[Extracted material]

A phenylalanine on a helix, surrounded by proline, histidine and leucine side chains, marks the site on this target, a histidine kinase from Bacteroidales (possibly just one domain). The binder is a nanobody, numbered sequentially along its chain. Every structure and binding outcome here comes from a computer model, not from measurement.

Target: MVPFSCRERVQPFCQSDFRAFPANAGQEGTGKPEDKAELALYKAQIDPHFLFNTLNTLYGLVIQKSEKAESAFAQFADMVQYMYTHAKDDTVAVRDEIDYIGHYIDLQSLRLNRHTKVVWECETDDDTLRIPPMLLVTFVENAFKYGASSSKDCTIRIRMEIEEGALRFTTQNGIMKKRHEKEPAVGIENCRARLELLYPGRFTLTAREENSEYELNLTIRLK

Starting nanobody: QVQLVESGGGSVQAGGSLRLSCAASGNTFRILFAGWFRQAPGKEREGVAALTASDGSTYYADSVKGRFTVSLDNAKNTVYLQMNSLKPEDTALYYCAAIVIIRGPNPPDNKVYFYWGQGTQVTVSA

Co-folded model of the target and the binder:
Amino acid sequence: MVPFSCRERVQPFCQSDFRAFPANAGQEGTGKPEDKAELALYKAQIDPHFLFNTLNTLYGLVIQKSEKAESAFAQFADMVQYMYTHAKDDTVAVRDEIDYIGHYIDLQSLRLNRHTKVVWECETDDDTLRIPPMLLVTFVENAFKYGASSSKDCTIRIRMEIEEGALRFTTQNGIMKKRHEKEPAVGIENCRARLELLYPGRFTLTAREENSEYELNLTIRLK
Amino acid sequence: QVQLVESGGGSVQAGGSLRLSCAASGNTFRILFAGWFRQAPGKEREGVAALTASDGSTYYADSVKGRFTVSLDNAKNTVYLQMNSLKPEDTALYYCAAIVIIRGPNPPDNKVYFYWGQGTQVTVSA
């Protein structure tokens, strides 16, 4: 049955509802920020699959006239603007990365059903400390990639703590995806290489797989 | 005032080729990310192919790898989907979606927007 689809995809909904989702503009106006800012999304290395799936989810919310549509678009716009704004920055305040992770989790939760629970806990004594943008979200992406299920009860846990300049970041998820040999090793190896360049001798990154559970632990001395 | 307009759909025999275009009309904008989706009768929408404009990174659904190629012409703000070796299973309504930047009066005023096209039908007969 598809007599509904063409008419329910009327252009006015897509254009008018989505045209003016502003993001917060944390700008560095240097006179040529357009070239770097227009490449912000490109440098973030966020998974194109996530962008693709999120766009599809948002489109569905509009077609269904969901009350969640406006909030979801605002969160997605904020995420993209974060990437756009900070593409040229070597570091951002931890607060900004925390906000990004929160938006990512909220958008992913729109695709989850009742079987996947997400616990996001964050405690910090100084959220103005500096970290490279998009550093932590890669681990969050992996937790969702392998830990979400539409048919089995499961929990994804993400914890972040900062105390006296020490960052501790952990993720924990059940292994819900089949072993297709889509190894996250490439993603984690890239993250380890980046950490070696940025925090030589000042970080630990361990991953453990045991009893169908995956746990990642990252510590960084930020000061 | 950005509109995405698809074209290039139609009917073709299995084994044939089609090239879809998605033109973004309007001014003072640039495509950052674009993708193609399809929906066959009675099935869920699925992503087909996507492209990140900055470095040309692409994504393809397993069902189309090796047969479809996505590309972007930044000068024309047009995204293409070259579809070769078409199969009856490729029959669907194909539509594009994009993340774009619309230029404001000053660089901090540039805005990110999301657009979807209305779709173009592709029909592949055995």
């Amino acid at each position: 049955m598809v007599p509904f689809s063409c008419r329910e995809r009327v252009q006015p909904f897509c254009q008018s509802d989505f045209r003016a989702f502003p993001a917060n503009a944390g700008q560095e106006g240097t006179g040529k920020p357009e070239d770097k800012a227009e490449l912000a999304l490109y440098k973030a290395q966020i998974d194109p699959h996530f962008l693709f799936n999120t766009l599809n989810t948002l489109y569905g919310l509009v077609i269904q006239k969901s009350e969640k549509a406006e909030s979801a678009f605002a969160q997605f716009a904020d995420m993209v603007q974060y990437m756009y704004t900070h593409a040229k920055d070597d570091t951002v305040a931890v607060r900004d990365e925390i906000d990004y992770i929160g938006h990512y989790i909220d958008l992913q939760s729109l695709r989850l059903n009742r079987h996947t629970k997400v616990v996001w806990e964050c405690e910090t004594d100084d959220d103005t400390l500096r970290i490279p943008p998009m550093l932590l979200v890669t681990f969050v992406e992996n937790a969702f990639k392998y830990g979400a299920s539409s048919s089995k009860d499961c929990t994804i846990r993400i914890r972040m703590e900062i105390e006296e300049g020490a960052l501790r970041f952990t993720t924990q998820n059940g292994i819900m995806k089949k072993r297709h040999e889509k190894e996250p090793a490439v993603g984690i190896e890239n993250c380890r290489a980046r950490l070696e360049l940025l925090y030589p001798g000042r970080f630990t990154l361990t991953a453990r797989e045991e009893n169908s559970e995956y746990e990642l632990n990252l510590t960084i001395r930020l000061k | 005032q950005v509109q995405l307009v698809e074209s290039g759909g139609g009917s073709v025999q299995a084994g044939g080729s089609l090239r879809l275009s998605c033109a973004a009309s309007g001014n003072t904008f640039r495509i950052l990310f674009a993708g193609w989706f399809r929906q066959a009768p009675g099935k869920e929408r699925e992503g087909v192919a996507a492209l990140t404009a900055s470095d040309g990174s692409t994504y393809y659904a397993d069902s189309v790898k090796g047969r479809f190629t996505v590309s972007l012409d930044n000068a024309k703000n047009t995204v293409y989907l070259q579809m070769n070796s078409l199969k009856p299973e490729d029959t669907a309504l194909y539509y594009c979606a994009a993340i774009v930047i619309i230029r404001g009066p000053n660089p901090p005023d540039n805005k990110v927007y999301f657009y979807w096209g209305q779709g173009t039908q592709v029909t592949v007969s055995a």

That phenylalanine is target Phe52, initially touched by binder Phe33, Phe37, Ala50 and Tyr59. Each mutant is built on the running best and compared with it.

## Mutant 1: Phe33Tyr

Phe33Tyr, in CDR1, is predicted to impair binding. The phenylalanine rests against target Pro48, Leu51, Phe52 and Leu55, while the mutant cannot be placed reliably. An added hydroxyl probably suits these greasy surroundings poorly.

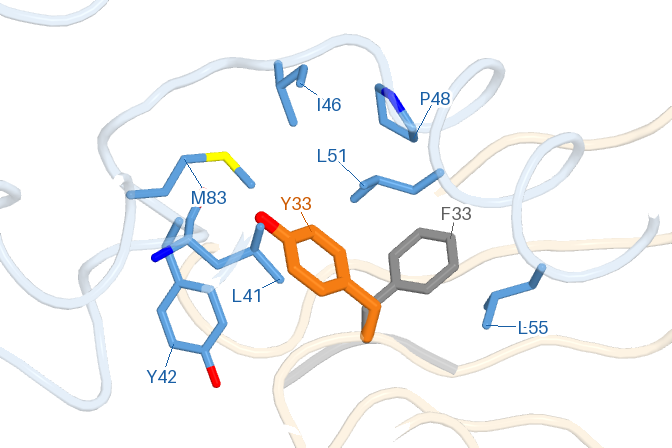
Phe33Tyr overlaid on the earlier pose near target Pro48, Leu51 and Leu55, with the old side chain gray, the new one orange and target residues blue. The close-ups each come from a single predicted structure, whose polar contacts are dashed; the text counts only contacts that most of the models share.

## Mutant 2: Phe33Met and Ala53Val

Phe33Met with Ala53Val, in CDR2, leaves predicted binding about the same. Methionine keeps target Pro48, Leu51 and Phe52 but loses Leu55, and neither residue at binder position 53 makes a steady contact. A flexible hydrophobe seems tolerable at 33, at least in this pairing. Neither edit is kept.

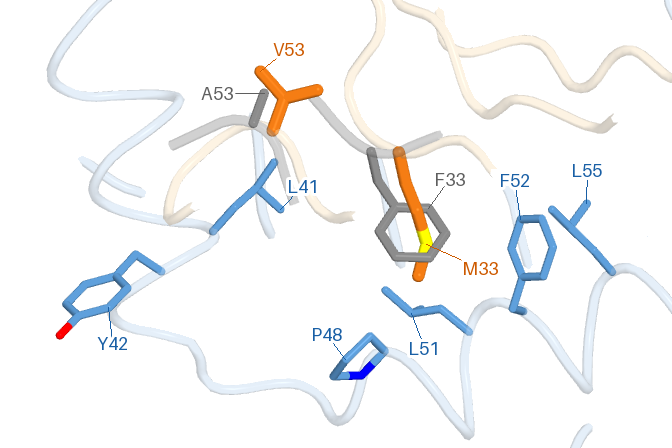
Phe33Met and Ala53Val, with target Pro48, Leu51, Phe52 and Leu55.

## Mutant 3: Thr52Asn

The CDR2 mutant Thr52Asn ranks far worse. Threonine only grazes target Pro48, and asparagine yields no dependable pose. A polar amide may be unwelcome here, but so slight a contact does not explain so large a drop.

[/Extracted material]

#### [Work to complete]
Set down all of the entries exactly as they stand, without any image.

#### [Exercise answer]
A phenylalanine on a helix, surrounded by proline, histidine and leucine side chains, marks the site on this target, a histidine kinase from Bacteroidales (possibly just one domain). The binder is a nanobody, numbered sequentially along its chain. Every structure and binding outcome here comes from a computer model, not from measurement.

Target: MVPFSCRERVQPFCQSDFRAFPANAGQEGTGKPEDKAELALYKAQIDPHFLFNTLNTLYGLVIQKSEKAESAFAQFADMVQYMYTHAKDDTVAVRDEIDYIGHYIDLQSLRLNRHTKVVWECETDDDTLRIPPMLLVTFVENAFKYGASSSKDCTIRIRMEIEEGALRFTTQNGIMKKRHEKEPAVGIENCRARLELLYPGRFTLTAREENSEYELNLTIRLK

Starting nanobody: QVQLVESGGGSVQAGGSLRLSCAASGNTFRILFAGWFRQAPGKEREGVAALTASDGSTYYADSVKGRFTVSLDNAKNTVYLQMNSLKPEDTALYYCAAIVIIRGPNPPDNKVYFYWGQGTQVTVSA

Co-folded model of the target and the binder:
Amino acid sequence: MVPFSCRERVQPFCQSDFRAFPANAGQEGTGKPEDKAELALYKAQIDPHFLFNTLNTLYGLVIQKSEKAESAFAQFADMVQYMYTHAKDDTVAVRDEIDYIGHYIDLQSLRLNRHTKVVWECETDDDTLRIPPMLLVTFVENAFKYGASSSKDCTIRIRMEIEEGALRFTTQNGIMKKRHEKEPAVGIENCRARLELLYPGRFTLTAREENSEYELNLTIRLK
Amino acid sequence: QVQLVESGGGSVQAGGSLRLSCAASGNTFRILFAGWFRQAPGKEREGVAALTASDGSTYYADSVKGRFTVSLDNAKNTVYLQMNSLKPEDTALYYCAAIVIIRGPNPPDNKVYFYWGQGTQVTVSA
């Protein structure tokens, strides 16, 4: 049955509802920020699959006239603007990365059903400390990639703590995806290489797989 | 005032080729990310192919790898989907979606927007 689809995809909904989702503009106006800012999304290395799936989810919310549509678009716009704004920055305040992770989790939760629970806990004594943008979200992406299920009860846990300049970041998820040999090793190896360049001798990154559970632990001395 | 307009759909025999275009009309904008989706009768929408404009990174659904190629012409703000070796299973309504930047009066005023096209039908007969 598809007599509904063409008419329910009327252009006015897509254009008018989505045209003016502003993001917060944390700008560095240097006179040529357009070239770097227009490449912000490109440098973030966020998974194109996530962008693709999120766009599809948002489109569905509009077609269904969901009350969640406006909030979801605002969160997605904020995420993209974060990437756009900070593409040229070597570091951002931890607060900004925390906000990004929160938006990512909220958008992913729109695709989850009742079987996947997400616990996001964050405690910090100084959220103005500096970290490279998009550093932590890669681990969050992996937790969702392998830990979400539409048919089995499961929990994804993400914890972040900062105390006296020490960052501790952990993720924990059940292994819900089949072993297709889509190894996250490439993603984690890239993250380890980046950490070696940025925090030589000042970080630990361990991953453990045991009893169908995956746990990642990252510590960084930020000061 | 950005509109995405698809074209290039139609009917073709299995084994044939089609090239879809998605033109973004309007001014003072640039495509950052674009993708193609399809929906066959009675099935869920699925992503087909996507492209990140900055470095040309692409994504393809397993069902189309090796047969479809996505590309972007930044000068024309047009995204293409070259579809070769078409199969009856490729029959669907194909539509594009994009993340774009619309230029404001000053660089901090540039805005990110999301657009979807209305779709173009592709029909592949055995």
């Amino acid at each position: 049955m598809v007599p509904f689809s063409c008419r329910e995809r009327v252009q006015p909904f897509c254009q008018s509802d989505f045209r003016a989702f502003p993001a917060n503009a944390g700008q560095e106006g240097t006179g040529k920020p357009e070239d770097k800012a227009e490449l912000a999304l490109y440098k973030a290395q966020i998974d194109p699959h996530f962008l693709f799936n999120t766009l599809n989810t948002l489109y569905g919310l509009v077609i269904q006239k969901s009350e969640k549509a406006e909030s979801a678009f605002a969160q997605f716009a904020d995420m993209v603007q974060y990437m756009y704004t900070h593409a040229k920055d070597d570091t951002v305040a931890v607060r900004d990365e925390i906000d990004y992770i929160g938006h990512y989790i909220d958008l992913q939760s729109l695709r989850l059903n009742r079987h996947t629970k997400v616990v996001w806990e964050c405690e910090t004594d100084d959220d103005t400390l500096r970290i490279p943008p998009m550093l932590l979200v890669t681990f969050v992406e992996n937790a969702f990639k392998y830990g979400a299920s539409s048919s089995k009860d499961c929990t994804i846990r993400i914890r972040m703590e900062i105390e006296e300049g020490a960052l501790r970041f952990t993720t924990q998820n059940g292994i819900m995806k089949k072993r297709h040999e889509k190894e996250p090793a490439v993603g984690i190896e890239n993250c380890r290489a980046r950490l070696e360049l940025l925090y030589p001798g000042r970080f630990t990154l361990t991953a453990r797989e045991e009893n169908s559970e995956y746990e990642l632990n990252l510590t960084i001395r930020l000061k | 005032q950005v509109q995405l307009v698809e074209s290039g759909g139609g009917s073709v025999q299995a084994g044939g080729s089609l090239r879809l275009s998605c033109a973004a009309s309007g001014n003072t904008f640039r495509i950052l990310f674009a993708g193609w989706f399809r929906q066959a009768p009675g099935k869920e929408r699925e992503g087909v192919a996507a492209l990140t404009a900055s470095d040309g990174s692409t994504y393809y659904a397993d069902s189309v790898k090796g047969r479809f190629t996505v590309s972007l012409d930044n000068a024309k703000n047009t995204v293409y989907l070259q579809m070769n070796s078409l199969k009856p299973e490729d029959t669907a309504l194909y539509y594009c979606a994009a993340i774009v930047i619309i230029r404001g009066p000053n660089p901090p005023d540039n805005k990110v927007y999301f657009y979807w096209g209305q779709g173009t039908q592709v029909t592949v007969s055995a």

That phenylalanine is target Phe52, initially touched by binder Phe33, Phe37, Ala50 and Tyr59. Each mutant is built on the running best and compared with it.

## Mutant 1: Phe33Tyr

Phe33Tyr, in CDR1, is predicted to impair binding. The phenylalanine rests against target Pro48, Leu51, Phe52 and Leu55, while the mutant cannot be placed reliably. An added hydroxyl probably suits these greasy surroundings poorly.

Phe33Tyr overlaid on the earlier pose near target Pro48, Leu51 and Leu55, with the old side chain gray, the new one orange and target residues blue. The close-ups each come from a single predicted structure, whose polar contacts are dashed; the text counts only contacts that most of the models share.

## Mutant 2: Phe33Met and Ala53Val

Phe33Met with Ala53Val, in CDR2, leaves predicted binding about the same. Methionine keeps target Pro48, Leu51 and Phe52 but loses Leu55, and neither residue at binder position 53 makes a steady contact. A flexible hydrophobe seems tolerable at 33, at least in this pairing. Neither edit is kept.

Phe33Met and Ala53Val, with target Pro48, Leu51, Phe52 and Leu55.

## Mutant 3: Thr52Asn

The CDR2 mutant Thr52Asn ranks far worse. Threonine only grazes target Pro48, and asparagine yields no dependable pose. A polar amide may be unwelcome here, but so slight a contact does not explain so large a drop.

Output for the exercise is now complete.